Another thing which you'll sometimes see is self.__dict__.update(kwargs). However I prefer this approach.
3

You can pass your parameters as a keyword arguments: -

def __init__(self, **kwargs):
     self.args = kwargs

Then you will instantiate your class like this: -

myClassObj = MyClass(a=12, b="abc") 

Then your args dict will contain those arguments as key-value pair: -

{'a':12, 'b':'abc'}

to access the attributes: -

myClassObj.args['a']
myClassObj.args['b']

You can also pass a combination of various arguments. There are 4 kinds of arguments you can have in any function: -

  • Positional Argument
  • Default Argument
  • Non-Keyword Argument
  • Keyword argument.

In that order only. So the typical syntax of a function declaration is: -

def func(positional_arg, default_arg, *nkwargs, **kwargs)

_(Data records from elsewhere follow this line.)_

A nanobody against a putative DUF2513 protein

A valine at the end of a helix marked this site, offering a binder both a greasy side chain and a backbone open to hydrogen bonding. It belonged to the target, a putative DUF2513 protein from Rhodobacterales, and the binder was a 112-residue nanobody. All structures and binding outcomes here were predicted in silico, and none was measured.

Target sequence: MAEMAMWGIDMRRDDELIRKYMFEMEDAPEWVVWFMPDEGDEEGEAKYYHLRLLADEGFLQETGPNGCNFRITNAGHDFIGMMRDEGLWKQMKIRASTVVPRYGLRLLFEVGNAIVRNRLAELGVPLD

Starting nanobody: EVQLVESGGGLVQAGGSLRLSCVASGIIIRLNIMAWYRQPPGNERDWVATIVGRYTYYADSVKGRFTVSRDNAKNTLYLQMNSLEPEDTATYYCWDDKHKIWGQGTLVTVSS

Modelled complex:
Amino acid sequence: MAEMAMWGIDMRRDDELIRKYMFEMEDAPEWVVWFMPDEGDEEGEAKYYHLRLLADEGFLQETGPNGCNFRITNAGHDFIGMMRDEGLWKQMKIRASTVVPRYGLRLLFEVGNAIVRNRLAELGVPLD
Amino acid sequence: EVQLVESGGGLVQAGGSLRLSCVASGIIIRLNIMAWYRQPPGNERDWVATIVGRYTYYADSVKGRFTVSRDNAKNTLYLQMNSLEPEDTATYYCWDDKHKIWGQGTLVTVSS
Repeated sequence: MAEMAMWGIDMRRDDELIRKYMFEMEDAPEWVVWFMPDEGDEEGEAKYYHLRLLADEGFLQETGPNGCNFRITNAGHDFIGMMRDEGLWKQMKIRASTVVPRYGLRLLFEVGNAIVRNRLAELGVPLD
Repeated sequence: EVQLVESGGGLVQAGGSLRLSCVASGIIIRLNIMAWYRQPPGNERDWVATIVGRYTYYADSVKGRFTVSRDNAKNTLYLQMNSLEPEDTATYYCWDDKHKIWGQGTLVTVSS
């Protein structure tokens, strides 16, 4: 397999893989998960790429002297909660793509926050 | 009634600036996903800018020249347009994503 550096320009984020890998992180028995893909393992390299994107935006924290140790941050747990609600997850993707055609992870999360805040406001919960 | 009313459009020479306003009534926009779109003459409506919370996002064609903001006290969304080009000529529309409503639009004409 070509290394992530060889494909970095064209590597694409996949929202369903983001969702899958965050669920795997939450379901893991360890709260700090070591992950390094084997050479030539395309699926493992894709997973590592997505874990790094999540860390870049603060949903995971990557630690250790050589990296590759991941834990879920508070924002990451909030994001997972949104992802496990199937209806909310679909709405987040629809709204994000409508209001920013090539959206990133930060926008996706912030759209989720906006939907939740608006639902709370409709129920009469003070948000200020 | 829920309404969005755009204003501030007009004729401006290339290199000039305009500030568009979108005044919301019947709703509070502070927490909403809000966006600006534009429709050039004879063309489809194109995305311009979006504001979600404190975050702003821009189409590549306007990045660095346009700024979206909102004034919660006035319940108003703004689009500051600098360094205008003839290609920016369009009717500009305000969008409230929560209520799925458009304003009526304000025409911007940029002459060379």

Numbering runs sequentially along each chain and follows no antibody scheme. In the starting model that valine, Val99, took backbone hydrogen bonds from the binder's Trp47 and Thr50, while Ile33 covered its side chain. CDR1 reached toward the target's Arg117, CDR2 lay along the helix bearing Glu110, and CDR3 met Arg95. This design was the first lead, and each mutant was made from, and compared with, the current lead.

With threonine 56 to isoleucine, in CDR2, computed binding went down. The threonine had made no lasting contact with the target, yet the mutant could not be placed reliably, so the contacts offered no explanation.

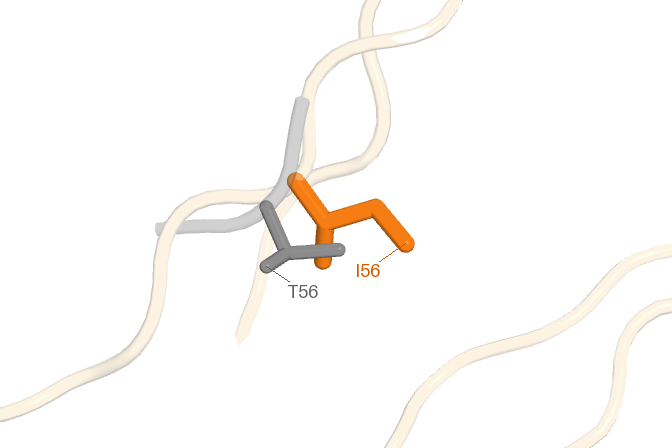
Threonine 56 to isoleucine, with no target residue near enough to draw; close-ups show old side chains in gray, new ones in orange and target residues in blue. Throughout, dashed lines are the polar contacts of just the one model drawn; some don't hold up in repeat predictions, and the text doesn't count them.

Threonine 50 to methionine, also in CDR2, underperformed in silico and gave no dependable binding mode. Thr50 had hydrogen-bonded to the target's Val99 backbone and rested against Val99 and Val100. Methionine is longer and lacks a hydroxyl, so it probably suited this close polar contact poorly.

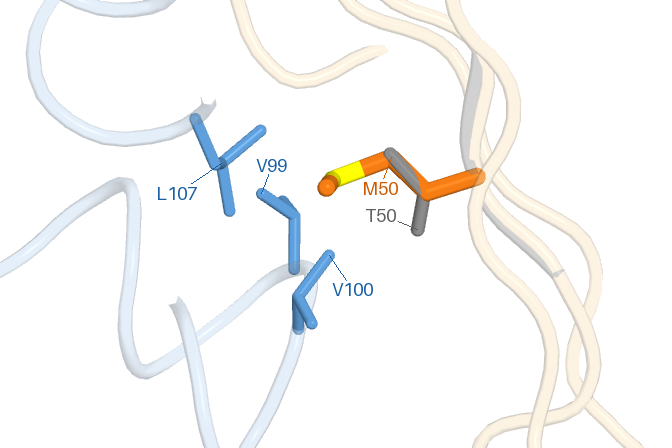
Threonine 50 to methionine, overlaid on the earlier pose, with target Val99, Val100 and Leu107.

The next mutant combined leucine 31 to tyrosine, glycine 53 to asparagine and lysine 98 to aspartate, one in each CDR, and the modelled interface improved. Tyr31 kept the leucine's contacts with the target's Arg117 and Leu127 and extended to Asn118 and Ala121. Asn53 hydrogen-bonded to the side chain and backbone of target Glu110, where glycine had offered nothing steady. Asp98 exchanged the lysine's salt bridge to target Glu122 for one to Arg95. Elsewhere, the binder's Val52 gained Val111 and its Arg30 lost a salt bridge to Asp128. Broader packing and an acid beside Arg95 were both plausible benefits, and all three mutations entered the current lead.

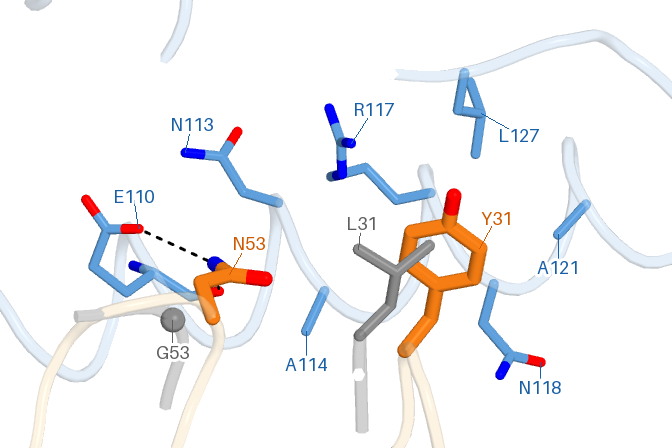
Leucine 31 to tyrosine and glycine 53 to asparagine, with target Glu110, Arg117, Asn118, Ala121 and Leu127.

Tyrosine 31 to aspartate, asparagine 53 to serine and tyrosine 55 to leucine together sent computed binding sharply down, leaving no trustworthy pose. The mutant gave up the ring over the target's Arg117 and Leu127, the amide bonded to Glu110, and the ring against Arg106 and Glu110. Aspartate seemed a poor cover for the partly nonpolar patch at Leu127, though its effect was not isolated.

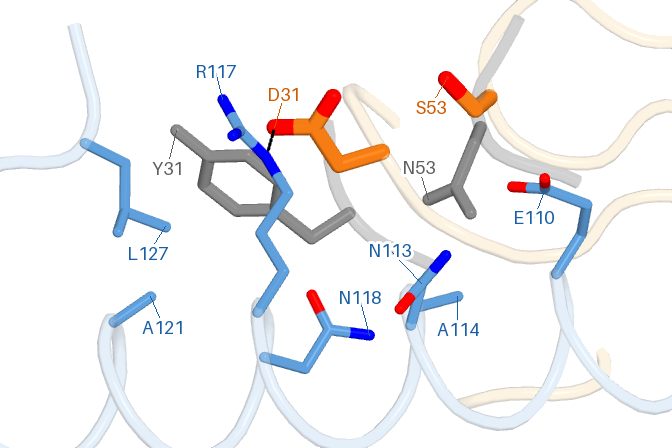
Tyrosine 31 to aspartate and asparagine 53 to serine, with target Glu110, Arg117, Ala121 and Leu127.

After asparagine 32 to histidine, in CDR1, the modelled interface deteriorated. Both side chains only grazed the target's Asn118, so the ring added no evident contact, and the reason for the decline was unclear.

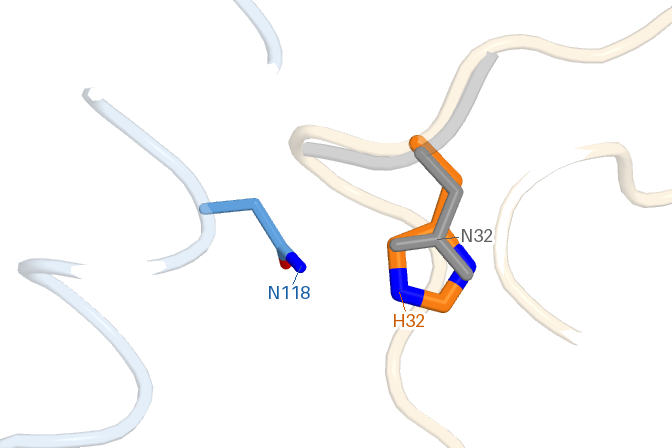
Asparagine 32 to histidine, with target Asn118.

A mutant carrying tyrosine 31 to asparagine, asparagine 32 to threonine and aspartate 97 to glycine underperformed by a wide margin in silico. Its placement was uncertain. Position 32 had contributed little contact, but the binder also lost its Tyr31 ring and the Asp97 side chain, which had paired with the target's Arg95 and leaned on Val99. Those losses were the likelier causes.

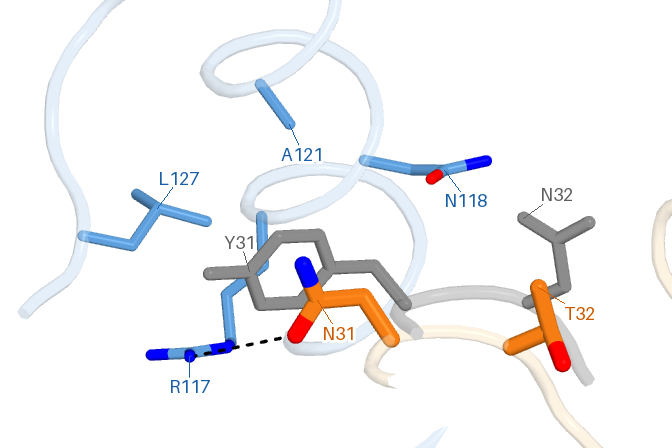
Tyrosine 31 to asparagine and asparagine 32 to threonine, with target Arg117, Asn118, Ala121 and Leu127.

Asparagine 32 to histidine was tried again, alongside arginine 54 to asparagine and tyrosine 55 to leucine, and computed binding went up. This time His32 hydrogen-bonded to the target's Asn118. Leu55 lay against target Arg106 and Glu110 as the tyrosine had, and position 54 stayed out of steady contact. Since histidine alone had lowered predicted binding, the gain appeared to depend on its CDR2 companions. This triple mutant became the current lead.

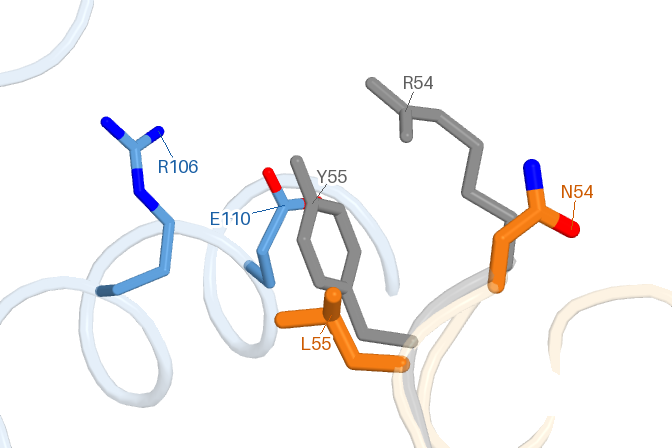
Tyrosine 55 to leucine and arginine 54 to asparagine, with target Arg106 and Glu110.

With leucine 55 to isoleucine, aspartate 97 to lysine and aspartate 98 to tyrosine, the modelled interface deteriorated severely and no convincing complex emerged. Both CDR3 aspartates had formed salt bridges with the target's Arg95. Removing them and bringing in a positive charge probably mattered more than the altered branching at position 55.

See documentation for more on defining functions.

4 Comments

Then I can reference self.a and self.b inside the class later on?
But this doesn't produce the desired result. There will be only one attribute args, not multiple attributes.
@AlexS.. No, self.args accesses the dictionary. And then to access each argument: - self.args['a']
@LevLevitsky.. YEah and since that attribute is a dictinary, it can store all those attributes in it, and then we can access it. See my edited post.
0

You could do something like:

def __init__(self,*args):
   _init_args = ('param1','param2','param3')
   if len(_init_args) != len(args):
      raise TypeError('__init__ takes {nargs} args'.format(nargs=len(_init_args)))
   for k,v in zip(_init_args,*args):
      setattr(self,k,v)

But I really don't think this is much better than your original solution or the solution posted by sean. The advantage of this over sean's answer is that the user doesn't need to know what the names of the attributes in your class are. It behaves a little bit more like a function declared:

def __init__(self,arg1,arg2,arg3):
    ...

Although there are still differences.